*WHAT TO DO*
Your task is to copy each line of the material that holds the word "After".

START EXTRACTED DATA

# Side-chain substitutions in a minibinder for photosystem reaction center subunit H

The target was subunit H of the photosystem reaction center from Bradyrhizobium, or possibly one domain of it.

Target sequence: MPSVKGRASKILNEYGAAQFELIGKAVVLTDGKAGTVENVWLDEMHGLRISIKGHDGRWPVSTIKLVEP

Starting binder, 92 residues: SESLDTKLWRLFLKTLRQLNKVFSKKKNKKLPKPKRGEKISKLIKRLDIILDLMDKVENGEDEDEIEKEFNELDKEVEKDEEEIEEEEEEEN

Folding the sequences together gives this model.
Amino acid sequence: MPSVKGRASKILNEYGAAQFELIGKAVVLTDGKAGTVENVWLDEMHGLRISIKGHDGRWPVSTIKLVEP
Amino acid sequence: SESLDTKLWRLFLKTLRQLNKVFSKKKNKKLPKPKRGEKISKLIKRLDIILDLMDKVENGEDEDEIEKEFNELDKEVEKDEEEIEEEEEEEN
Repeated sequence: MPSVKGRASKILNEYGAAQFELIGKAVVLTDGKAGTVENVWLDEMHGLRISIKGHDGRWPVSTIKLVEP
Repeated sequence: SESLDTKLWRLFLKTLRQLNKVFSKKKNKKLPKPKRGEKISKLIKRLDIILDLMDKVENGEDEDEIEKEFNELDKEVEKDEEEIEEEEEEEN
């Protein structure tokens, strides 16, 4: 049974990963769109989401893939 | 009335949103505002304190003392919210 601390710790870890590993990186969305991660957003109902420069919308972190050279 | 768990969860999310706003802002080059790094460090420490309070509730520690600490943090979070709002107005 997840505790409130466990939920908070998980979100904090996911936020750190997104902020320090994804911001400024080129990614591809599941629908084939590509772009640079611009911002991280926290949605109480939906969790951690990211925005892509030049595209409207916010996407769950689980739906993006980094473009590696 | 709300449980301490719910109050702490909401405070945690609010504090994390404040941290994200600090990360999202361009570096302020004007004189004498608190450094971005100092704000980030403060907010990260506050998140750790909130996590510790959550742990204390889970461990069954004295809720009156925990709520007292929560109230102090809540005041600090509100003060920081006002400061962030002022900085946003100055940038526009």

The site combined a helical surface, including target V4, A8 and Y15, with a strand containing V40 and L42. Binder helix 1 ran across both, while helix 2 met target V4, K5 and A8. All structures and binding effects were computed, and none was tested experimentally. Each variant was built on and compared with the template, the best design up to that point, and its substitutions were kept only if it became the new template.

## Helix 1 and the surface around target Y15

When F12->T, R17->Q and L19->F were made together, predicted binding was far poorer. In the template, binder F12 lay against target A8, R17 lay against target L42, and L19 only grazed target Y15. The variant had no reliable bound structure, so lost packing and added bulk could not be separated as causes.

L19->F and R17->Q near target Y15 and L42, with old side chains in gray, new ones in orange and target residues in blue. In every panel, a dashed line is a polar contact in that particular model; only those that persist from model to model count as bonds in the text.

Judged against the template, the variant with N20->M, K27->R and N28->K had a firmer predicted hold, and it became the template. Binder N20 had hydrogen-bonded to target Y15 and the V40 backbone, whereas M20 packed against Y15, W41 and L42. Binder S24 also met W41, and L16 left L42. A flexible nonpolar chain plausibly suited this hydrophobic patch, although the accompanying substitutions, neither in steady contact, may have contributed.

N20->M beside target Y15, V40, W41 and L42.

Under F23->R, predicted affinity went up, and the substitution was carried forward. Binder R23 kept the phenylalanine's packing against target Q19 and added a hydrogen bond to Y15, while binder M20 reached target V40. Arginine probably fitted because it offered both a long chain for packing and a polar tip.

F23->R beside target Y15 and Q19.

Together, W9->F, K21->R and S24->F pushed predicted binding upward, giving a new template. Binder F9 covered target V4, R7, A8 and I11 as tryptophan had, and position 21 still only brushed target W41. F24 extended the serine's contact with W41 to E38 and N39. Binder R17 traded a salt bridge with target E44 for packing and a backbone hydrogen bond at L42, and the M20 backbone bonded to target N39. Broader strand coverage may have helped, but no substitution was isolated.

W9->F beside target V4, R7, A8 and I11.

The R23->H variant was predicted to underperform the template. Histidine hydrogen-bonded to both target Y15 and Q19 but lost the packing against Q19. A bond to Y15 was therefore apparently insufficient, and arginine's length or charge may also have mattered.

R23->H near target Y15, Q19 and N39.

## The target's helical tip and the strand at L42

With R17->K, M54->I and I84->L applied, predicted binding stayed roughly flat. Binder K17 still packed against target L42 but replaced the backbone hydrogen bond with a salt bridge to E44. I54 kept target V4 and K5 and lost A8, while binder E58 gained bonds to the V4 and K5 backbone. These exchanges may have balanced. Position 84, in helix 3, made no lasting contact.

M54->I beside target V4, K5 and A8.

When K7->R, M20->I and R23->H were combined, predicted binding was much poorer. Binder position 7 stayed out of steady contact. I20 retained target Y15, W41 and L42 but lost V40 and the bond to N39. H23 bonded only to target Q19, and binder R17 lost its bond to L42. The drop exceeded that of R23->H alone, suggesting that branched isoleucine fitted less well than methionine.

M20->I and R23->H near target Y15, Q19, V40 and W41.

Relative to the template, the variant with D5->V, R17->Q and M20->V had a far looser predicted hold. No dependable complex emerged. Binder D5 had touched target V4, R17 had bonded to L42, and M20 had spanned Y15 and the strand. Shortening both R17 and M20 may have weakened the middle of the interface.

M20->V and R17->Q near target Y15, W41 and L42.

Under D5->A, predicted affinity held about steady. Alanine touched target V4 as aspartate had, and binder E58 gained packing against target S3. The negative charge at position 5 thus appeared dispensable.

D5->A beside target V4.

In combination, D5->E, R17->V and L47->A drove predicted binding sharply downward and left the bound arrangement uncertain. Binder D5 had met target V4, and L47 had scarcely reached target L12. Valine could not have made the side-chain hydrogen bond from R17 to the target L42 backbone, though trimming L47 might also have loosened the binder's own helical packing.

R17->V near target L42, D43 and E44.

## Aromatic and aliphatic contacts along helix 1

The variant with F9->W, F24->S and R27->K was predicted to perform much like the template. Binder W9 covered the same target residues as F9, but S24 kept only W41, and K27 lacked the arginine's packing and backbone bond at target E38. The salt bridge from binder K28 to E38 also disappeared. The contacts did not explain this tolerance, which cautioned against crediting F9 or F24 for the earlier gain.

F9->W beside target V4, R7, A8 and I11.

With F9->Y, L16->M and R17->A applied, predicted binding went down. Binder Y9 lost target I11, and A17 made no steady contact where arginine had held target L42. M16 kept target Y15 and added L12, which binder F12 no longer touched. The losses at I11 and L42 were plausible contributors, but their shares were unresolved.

END EXTRACTED DATA
START EXTRACTED DATA

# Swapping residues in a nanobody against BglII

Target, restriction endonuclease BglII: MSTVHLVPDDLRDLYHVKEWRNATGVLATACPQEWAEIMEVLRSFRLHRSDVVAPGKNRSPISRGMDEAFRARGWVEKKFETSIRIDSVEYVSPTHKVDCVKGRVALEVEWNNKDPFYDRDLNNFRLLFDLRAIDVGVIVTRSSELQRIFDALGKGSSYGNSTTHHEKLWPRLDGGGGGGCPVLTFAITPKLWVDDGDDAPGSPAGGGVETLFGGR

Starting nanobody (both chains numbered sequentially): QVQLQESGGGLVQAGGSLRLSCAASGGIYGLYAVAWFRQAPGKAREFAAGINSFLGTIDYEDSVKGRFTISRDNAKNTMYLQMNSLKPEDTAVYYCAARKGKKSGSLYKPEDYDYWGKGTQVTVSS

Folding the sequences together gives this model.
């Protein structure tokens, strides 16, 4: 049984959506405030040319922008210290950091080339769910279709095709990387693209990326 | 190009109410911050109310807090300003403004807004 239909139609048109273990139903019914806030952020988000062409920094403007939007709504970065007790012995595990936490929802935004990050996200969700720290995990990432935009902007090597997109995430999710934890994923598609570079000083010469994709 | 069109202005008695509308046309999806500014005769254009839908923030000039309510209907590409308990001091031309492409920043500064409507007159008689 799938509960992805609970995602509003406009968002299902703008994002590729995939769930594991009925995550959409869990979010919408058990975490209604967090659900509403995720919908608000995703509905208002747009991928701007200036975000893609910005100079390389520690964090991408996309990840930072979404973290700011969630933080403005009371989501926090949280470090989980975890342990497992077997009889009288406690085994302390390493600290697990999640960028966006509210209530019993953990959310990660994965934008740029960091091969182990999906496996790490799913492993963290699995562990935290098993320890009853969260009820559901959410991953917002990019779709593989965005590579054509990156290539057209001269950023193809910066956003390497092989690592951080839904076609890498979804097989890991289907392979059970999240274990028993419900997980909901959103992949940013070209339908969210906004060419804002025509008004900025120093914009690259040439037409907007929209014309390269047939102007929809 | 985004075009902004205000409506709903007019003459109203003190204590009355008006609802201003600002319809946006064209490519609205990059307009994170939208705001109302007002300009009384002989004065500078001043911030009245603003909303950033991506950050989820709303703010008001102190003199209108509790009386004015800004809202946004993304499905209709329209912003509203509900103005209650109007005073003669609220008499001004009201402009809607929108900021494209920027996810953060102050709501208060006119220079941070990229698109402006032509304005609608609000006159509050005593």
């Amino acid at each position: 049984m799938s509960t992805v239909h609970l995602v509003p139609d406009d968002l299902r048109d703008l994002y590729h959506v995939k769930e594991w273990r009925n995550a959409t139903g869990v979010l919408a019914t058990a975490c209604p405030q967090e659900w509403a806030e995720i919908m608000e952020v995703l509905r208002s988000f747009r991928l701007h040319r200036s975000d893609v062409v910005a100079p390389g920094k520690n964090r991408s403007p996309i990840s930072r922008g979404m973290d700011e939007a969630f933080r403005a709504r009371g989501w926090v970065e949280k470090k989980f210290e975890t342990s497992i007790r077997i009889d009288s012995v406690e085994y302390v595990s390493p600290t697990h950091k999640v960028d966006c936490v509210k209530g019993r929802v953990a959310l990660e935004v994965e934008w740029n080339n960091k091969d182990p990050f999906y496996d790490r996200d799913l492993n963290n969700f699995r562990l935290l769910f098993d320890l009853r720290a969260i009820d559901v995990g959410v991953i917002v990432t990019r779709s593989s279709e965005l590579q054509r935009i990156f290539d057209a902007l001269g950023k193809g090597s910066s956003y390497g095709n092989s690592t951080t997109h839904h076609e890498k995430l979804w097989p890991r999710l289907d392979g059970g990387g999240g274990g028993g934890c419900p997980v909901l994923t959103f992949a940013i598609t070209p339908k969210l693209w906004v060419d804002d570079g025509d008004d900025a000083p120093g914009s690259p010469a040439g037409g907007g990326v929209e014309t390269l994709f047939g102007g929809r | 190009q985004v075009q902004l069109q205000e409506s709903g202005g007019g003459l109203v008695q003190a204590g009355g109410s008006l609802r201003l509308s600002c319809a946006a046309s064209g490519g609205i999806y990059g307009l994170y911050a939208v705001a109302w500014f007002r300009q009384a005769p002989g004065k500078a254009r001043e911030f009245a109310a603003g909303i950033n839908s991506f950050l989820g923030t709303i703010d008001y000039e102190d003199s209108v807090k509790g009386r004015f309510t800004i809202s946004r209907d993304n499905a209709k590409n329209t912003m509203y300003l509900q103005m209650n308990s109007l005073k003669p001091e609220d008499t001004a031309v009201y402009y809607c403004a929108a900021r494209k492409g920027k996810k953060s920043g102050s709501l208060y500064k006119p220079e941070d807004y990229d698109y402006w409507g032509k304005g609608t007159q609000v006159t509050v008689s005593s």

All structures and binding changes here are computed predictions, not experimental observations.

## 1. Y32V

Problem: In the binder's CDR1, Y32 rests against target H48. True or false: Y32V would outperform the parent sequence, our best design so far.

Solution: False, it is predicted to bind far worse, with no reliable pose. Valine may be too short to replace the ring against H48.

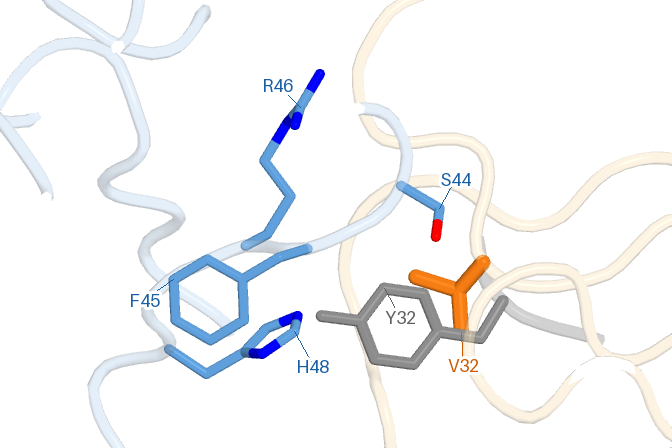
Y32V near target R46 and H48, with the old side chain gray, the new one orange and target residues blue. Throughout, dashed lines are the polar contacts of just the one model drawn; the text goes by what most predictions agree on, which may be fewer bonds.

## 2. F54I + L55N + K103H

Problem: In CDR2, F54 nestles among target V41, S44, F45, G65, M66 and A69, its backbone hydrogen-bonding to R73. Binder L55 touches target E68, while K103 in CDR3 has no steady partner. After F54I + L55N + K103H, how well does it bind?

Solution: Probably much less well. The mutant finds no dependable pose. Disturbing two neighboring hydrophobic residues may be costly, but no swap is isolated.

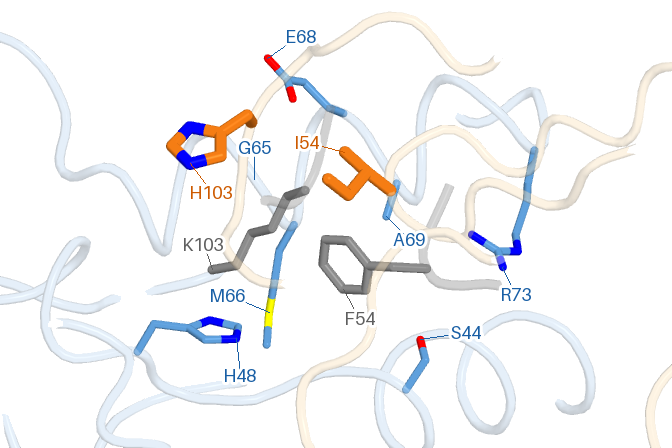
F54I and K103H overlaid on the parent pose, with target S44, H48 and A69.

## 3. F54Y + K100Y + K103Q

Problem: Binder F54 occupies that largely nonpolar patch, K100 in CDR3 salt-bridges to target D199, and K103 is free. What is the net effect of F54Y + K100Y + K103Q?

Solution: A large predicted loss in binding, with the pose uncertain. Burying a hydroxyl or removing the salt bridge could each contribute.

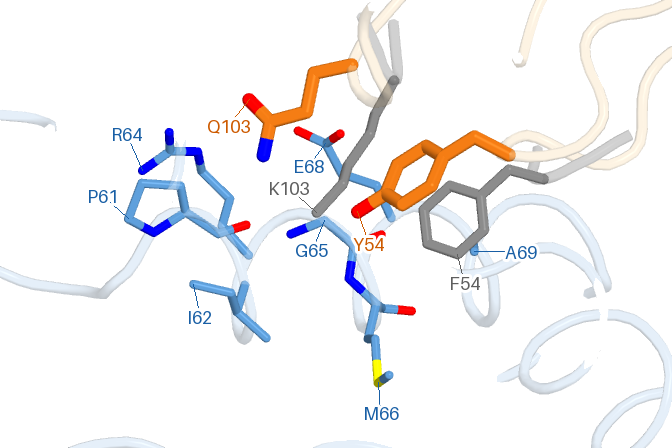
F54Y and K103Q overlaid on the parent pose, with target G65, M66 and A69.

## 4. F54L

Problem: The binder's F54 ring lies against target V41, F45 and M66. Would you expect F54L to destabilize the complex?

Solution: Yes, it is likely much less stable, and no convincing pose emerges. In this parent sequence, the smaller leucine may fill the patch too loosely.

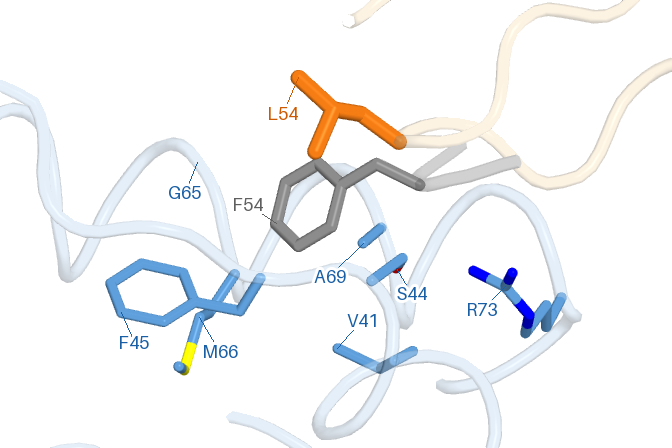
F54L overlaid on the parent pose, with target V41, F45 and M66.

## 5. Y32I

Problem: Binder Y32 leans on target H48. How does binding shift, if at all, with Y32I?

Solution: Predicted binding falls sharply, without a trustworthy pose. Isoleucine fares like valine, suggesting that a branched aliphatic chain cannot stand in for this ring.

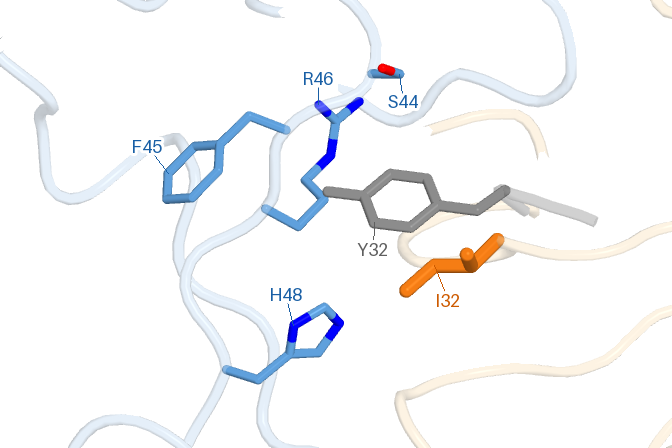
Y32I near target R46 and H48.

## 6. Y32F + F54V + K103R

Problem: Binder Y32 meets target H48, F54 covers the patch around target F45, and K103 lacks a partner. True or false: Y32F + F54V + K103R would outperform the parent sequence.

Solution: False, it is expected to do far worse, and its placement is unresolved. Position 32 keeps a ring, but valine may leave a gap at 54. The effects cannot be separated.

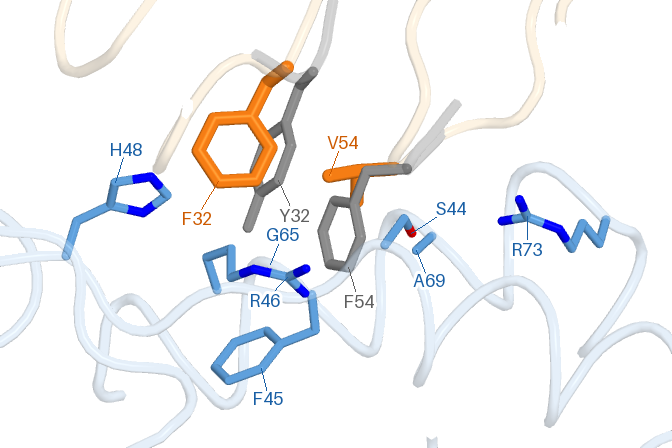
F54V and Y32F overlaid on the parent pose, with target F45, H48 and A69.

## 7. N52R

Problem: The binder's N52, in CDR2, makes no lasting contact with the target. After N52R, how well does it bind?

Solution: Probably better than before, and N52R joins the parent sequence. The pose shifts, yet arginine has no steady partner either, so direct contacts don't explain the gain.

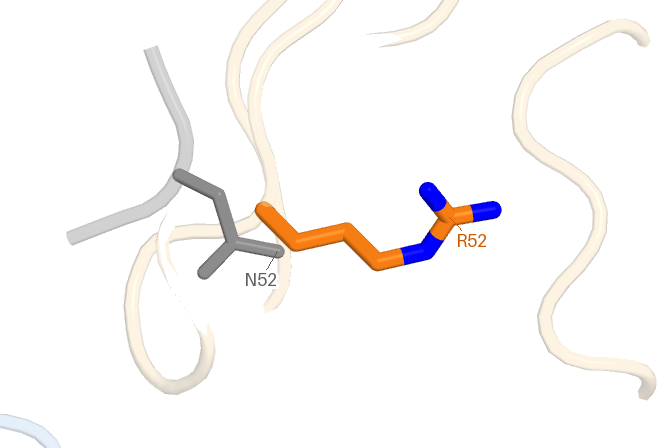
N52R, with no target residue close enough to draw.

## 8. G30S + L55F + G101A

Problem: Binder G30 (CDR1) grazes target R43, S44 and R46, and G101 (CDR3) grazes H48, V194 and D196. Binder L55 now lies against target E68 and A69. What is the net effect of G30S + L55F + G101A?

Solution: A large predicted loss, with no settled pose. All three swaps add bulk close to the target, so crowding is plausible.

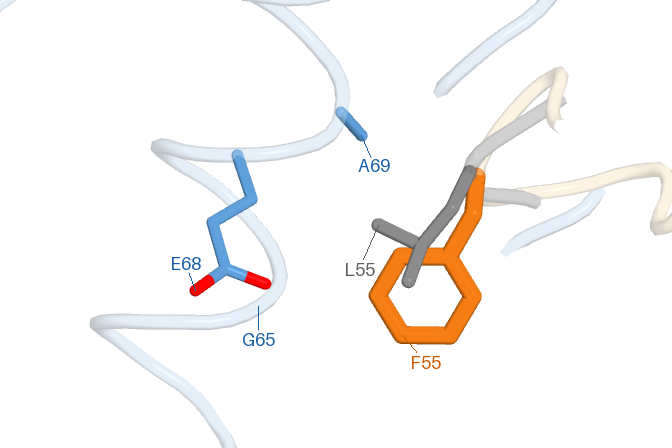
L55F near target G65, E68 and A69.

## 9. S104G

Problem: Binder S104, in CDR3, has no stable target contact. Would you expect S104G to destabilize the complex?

END EXTRACTED DATA

*OUTPUT OF THE EXERCISE*
Problem: In CDR2, F54 nestles among target V41, S44, F45, G65, M66 and A69, its backbone hydrogen-bonding to R73. Binder L55 touches target E68, while K103 in CDR3 has no steady partner. After F54I + L55N + K103H, how well does it bind?
Problem: The binder's N52, in CDR2, makes no lasting contact with the target. After N52R, how well does it bind?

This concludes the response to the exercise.